In Turkey, scrap deals were limited as mills sought clarity on finished steel prices. The Chinese market has returned stronger than expected while Turkish mills too have accepted slightly higher prices in recent bulk deals. The index for US-origin HMS 1&2 (80:20) settled at $ 284.88/mt cfr Turkey, up $1.96/mt from last Friday.

 

The Davis Index for containerized shredded settled at $306.13/mt cfr Nhava Sheva, up $0.52/mt from Monday. On Tuesday, though offers of UK-origin shredded were at $308-310/mt cfr Nhava Sheva, mills were interested in $305/mt cfr Nhava Sheva. UK yards offered shredded at $310-315/mt cfr Nhava Sheva amid a gradual increase in inquiries.

 

“A few deals concluded though there is no aggression from either side. Strong demand is less likely until construction projects pick pace. Many are still not fully operational as the outlook for the rest of 2020 is not much optimistic. Maybe 2021 would be the market everyone is waiting for,” said a trader.

 

The Davis Index for HMS 1&2 (80:20) from UAE, Tuesday, settled at $290/mt cfr Nhava Sheva, up by $2/mt from Monday. Deals for Dubai-origin HMS 1&2 (80:20) were at $290/mt cfr Nhava Sheva. Some offers were even heard at $295-300/mt cfr Nhava Sheva, up by $5/mt from late last week.

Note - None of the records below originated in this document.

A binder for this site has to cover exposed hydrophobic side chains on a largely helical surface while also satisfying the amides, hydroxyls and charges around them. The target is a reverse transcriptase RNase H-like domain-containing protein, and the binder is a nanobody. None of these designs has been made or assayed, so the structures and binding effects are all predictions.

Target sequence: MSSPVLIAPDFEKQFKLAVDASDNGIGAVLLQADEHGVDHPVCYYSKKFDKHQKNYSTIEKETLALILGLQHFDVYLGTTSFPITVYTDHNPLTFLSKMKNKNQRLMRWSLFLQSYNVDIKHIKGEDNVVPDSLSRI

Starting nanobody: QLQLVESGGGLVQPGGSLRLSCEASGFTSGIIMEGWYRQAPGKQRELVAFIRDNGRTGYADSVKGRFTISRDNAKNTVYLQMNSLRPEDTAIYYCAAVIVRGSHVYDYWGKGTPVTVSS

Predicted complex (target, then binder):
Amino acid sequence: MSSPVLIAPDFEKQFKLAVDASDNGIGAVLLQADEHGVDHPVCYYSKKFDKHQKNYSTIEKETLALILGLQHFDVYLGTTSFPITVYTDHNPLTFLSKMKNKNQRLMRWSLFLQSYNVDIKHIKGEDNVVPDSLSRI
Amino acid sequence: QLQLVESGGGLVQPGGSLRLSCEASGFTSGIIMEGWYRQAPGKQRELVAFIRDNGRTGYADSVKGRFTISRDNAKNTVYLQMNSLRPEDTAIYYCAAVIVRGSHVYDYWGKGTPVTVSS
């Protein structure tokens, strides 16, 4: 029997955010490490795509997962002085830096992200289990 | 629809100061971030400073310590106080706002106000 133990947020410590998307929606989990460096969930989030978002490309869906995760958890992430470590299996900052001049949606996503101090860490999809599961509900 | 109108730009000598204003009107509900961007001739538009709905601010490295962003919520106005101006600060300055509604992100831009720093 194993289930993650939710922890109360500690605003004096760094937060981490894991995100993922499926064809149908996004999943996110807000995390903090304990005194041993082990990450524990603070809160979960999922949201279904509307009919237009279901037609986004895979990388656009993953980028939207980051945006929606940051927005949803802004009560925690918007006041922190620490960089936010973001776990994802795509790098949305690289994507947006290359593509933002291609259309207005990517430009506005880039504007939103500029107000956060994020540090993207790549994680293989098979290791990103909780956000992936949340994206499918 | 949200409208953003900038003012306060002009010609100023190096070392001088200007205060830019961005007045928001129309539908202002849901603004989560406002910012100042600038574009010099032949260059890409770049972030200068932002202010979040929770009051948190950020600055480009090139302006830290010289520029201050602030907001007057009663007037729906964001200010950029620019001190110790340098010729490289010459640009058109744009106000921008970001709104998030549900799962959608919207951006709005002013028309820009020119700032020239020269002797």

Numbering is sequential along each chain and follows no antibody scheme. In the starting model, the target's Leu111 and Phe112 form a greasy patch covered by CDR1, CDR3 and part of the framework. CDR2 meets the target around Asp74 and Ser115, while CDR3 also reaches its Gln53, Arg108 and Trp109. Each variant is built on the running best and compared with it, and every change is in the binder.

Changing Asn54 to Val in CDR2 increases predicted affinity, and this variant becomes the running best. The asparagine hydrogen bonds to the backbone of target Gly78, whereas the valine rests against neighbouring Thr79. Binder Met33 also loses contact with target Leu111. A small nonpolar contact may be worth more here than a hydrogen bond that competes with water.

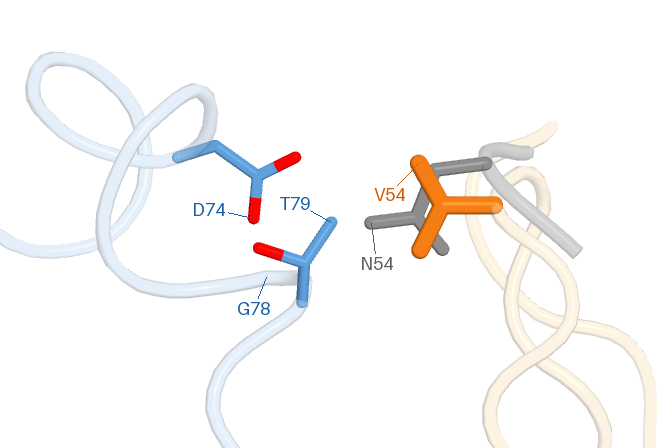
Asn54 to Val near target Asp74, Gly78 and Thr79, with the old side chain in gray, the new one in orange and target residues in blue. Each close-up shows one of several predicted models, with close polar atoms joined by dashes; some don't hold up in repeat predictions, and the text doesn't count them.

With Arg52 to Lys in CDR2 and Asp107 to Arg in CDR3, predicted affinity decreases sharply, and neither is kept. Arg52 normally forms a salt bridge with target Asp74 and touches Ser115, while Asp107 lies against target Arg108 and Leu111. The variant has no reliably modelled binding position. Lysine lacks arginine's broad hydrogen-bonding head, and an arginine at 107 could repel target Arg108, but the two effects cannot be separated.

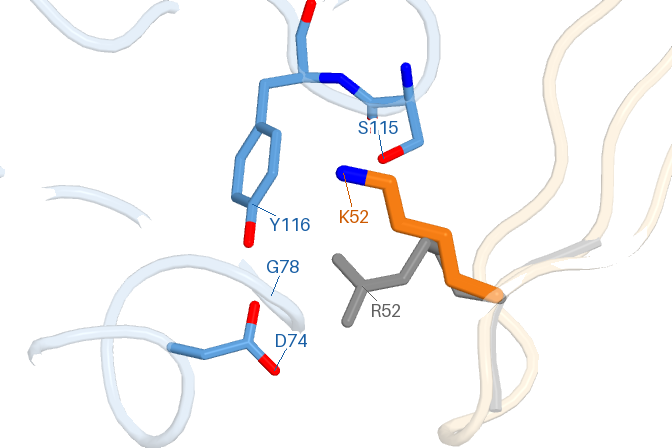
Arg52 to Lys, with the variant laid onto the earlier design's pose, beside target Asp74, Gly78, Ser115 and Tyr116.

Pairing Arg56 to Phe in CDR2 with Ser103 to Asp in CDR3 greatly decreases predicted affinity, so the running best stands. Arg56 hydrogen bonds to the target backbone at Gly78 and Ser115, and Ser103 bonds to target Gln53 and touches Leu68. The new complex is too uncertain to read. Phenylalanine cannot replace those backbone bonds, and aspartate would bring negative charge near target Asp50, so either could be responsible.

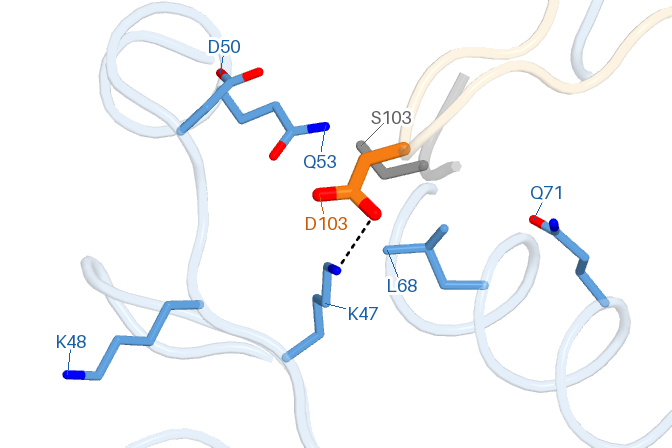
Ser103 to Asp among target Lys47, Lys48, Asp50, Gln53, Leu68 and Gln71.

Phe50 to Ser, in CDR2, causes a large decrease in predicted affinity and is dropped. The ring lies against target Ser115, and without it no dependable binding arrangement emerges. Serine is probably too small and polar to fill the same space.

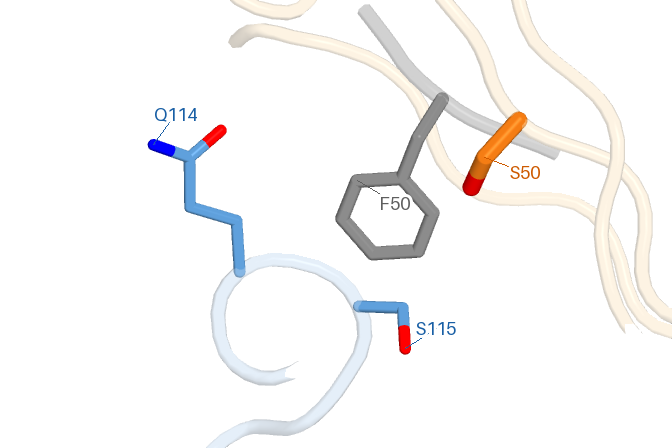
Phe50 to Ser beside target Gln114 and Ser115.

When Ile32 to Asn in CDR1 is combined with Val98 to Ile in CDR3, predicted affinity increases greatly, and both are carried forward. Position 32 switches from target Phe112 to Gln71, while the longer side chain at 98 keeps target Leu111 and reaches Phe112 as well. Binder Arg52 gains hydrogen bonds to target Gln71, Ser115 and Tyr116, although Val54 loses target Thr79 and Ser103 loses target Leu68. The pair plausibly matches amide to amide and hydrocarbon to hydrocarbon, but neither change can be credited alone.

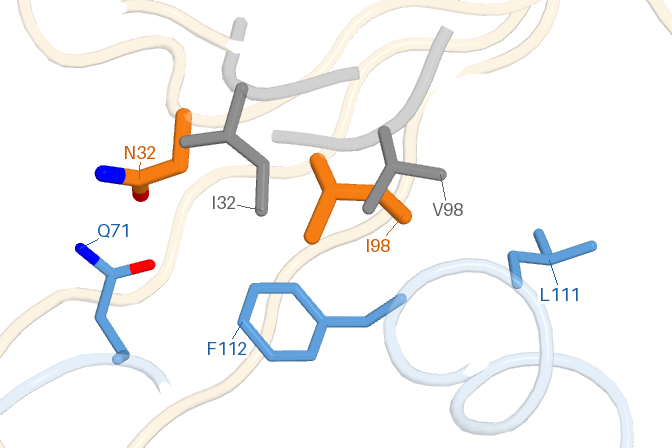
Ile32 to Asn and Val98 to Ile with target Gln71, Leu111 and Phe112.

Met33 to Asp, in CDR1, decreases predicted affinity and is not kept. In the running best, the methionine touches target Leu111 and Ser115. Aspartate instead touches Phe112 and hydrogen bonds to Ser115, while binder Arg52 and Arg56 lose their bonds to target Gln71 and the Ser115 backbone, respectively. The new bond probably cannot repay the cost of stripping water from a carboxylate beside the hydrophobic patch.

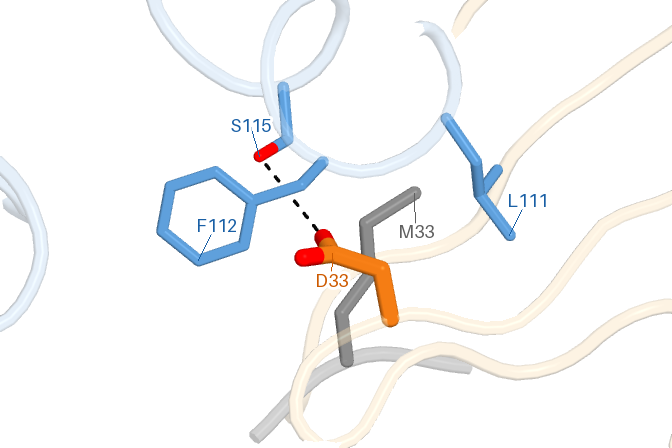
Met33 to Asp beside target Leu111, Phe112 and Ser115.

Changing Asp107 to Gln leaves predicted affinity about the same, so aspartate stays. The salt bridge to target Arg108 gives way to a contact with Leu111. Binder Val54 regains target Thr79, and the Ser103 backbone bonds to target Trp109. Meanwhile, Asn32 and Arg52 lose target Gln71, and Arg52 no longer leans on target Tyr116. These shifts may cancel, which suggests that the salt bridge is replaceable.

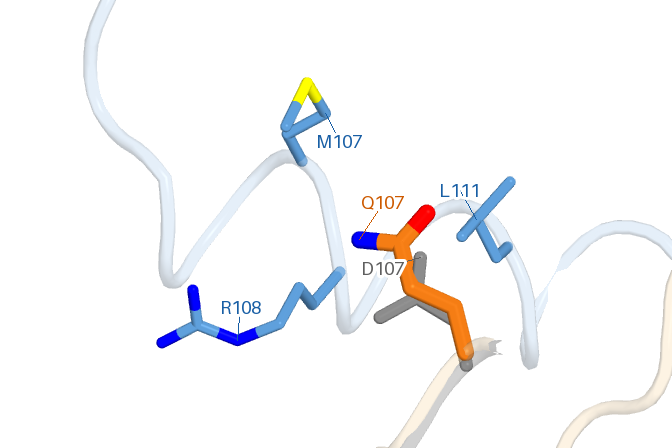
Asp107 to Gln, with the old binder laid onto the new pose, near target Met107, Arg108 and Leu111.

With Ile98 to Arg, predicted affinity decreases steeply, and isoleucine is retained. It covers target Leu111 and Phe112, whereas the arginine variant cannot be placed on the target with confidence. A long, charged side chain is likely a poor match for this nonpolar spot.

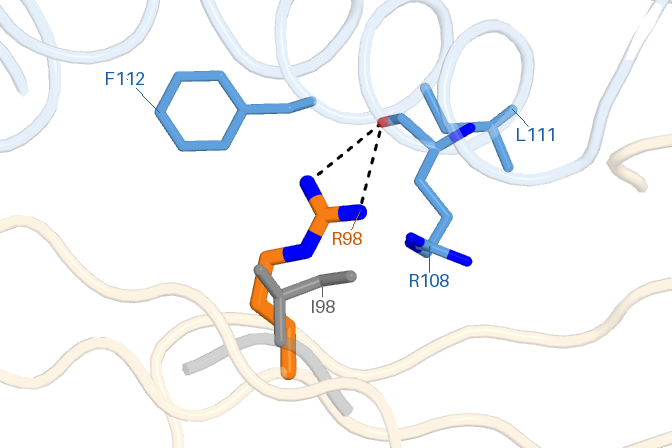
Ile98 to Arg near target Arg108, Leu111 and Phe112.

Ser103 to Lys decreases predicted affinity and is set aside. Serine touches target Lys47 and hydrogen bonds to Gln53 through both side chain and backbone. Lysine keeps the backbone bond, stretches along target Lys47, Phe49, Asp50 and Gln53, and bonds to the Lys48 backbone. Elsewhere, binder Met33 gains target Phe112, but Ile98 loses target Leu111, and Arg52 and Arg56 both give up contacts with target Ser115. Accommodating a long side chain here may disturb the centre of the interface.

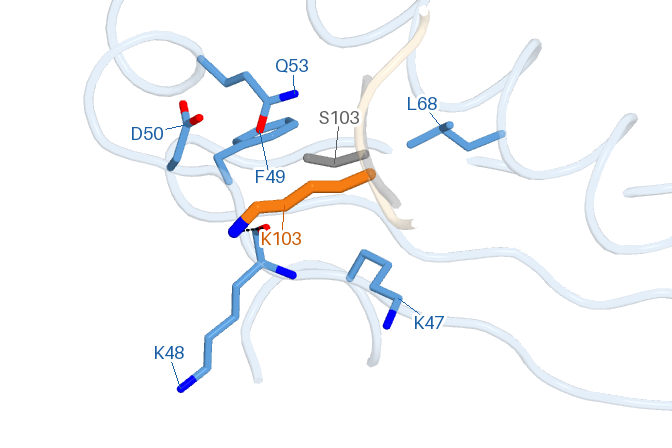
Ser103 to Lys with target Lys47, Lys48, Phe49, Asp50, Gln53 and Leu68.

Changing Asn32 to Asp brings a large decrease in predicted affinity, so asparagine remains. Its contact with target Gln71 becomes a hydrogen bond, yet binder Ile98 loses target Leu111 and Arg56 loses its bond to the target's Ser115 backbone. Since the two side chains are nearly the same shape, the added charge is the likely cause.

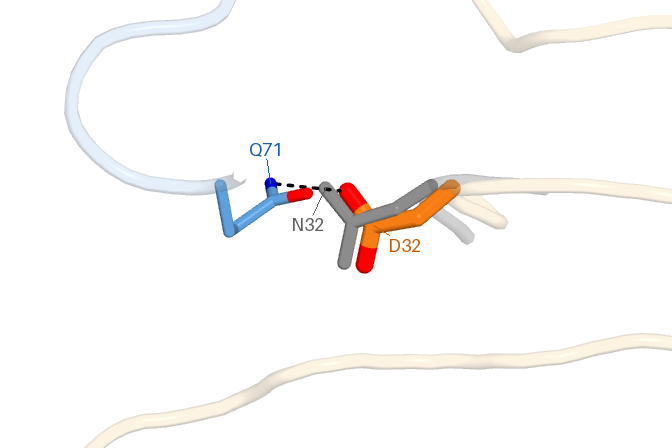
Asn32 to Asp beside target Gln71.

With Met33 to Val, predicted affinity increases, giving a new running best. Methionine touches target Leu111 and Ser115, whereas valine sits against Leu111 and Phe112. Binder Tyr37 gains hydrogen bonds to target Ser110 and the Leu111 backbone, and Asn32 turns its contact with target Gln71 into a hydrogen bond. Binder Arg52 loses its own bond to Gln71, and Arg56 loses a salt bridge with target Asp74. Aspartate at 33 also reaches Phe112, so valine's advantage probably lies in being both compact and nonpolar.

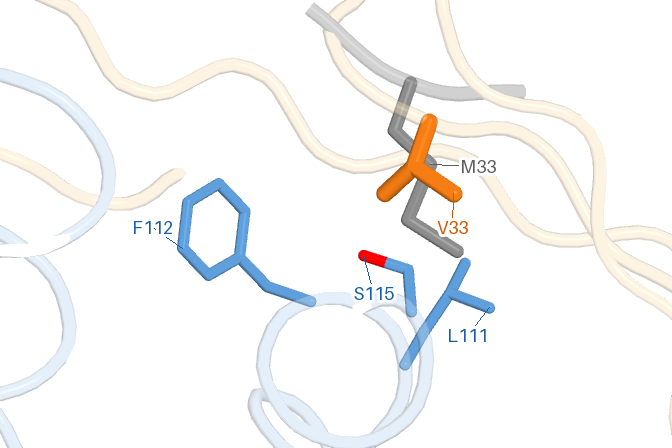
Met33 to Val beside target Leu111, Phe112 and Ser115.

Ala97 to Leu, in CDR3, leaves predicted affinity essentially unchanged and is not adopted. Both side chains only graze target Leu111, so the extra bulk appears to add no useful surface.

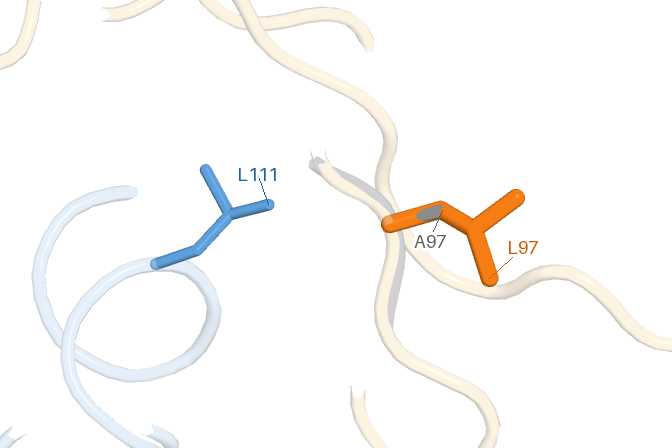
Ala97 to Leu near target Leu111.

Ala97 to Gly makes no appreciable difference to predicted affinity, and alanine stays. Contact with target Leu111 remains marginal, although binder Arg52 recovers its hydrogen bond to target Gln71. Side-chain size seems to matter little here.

Offers for containerized #1 HMS from Dubai were above $300-305/mt cfr Nhava Sheva on Tuesday. 

 

Most Dubai suppliers were keen on offering more HMS in India over other Pakistan. This, mainly since shredded seemed to be more in demand in Pakistan.  

 

HMS 1&2 (80:20) from South America traded at $285-290/mt cfr Nhava Sheva, up by $5/mt while South African HMS 1&2 (80:20) was offered at $295-300/mt cfr Nhava Sheva. 

 

In the domestic scrap market, prices registered an uptick again on Tuesday gaining around Rs300/mt on an average in most regions. With demand on the path to recovery, mills have returned to the market paying slightly higher for HMS scrap than the prior week. The secondary steel sector, however, is still struggling with weak rebar demand from the real estate and construction sectors.

 

No bulk trade for US-origin HMS 1&2 (80:20) materialized as buyers refused to bid above $295/mt cfr Kandla against offers of $300-305/mt cfr Kandla on Friday.

 

In the export market, mills targeted $450-455/mt cfr Southeast Asia for square billets. Billet offers increased on the back of the Chinese domestic billet prices strengthening post-Golden Week Holiday. Chinese domestic rebar and HRC prices also rose amid increased restocking. 

 

Subcontinent

Expectations of recovery in ferrous scrap demand in Asian markets gave subcontinental indexes a lift on Tuesday. The Davis Index for containerized shredded, Tuesday, settled at $299.67/mt cfr India subcontinent, up by $1.05/mt from Monday. The Davis Index for containerized US-origin HMS 1&2 (80:20) was at $282/mt cfr India subcontinental, up by $1.62/mt.